Семьдесят два градуса ниже нуля. Роман, повести
Шрифт:
Домой, скорое домой! У меня нет полярного фанатизма Семенова, тихой покорности Нетудыхаты, потрясающий способности придумывать себе работу Горемыкина. Я хочу скорее домой!
Но сначала нужно прожить десять часов.
Мы бродим по расположению, как лунатики. Часы — наш враг, на них тошно смотреть. Все завидуют Нетудыхате: он спит четвертый час. Этот до удивления спокойный, выносливый, как тягач, человек старше всех нас, но лучше всех перенес зимовку — у него нет нервов.

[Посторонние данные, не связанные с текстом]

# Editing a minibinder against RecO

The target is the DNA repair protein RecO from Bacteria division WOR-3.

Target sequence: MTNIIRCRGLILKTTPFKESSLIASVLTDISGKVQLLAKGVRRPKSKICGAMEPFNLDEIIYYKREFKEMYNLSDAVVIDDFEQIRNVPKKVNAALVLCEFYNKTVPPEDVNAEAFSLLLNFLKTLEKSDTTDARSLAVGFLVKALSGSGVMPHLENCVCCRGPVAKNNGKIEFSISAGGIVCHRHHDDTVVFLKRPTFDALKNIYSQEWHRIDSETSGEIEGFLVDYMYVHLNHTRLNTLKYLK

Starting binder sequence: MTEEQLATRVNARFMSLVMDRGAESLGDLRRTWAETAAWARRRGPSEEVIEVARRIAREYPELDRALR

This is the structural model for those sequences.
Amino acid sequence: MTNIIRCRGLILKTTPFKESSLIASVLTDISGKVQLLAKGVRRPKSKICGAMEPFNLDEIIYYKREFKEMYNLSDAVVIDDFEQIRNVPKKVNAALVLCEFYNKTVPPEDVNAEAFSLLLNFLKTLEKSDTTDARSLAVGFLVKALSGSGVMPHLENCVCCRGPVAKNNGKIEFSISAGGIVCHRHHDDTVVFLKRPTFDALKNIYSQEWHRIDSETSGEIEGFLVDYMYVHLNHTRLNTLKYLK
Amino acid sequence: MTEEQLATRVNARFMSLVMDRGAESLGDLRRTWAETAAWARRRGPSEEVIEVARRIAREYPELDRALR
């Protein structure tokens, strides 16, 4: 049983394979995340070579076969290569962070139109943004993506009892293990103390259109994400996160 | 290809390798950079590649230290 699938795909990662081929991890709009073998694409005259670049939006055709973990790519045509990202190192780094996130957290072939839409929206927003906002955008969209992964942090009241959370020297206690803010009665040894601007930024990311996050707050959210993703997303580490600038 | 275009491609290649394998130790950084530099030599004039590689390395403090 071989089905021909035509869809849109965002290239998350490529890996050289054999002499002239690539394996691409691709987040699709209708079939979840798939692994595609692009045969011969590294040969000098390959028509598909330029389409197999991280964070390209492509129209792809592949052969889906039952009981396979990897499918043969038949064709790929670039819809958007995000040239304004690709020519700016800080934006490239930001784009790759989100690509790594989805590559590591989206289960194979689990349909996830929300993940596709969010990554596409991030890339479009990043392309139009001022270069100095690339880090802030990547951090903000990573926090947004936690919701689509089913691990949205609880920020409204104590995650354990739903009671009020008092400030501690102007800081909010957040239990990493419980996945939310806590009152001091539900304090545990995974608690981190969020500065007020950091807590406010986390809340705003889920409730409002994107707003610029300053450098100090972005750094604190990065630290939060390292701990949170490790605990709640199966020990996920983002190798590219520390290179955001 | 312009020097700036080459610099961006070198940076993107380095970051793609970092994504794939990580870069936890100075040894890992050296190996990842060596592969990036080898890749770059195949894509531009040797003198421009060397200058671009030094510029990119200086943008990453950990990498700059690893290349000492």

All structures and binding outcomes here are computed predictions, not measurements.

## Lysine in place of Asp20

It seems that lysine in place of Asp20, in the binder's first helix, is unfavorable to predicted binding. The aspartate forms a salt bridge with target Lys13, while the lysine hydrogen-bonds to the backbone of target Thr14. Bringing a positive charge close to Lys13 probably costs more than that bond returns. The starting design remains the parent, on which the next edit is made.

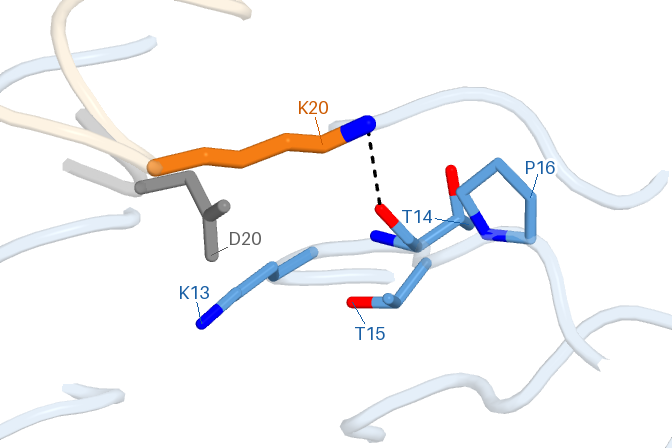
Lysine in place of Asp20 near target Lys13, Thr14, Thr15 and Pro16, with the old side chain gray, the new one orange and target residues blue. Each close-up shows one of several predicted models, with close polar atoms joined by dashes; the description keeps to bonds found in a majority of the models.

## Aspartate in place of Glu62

Праздность делает время бесконечным. На станции даже в пургу можно было чем-то себя занять: кино
Я ухожу в балок, ложусь на нары. Я совершенно опустошен, ни о чем не могу думать, теперь, когда первые восторги перегорели, мне кажется, что даже появление «Оби» не выведет меня из транса. Ведь она будет дней сорок плестись, а я хочу уже сегодня, сейчас увидеть деревья, троллейбусы, Москву и бабушку — единственного человека, который любит меня бескорыстно, бабушку, для которой я «Гошенька мой ненаглядный». Становится даже тоскливо от такой гнусной перспективы — сорок дней и ночей болтаться по морям и океанам, да еще с качкой, которую я плохо переношу. Прав был мудрый Экклезиаст: нет счастья под луной… От этих пустых и довольно-таки жалких мыслей меня отвлекает кряхтенье на нижних нарах. Я и не заметил, что там кто-то лежит.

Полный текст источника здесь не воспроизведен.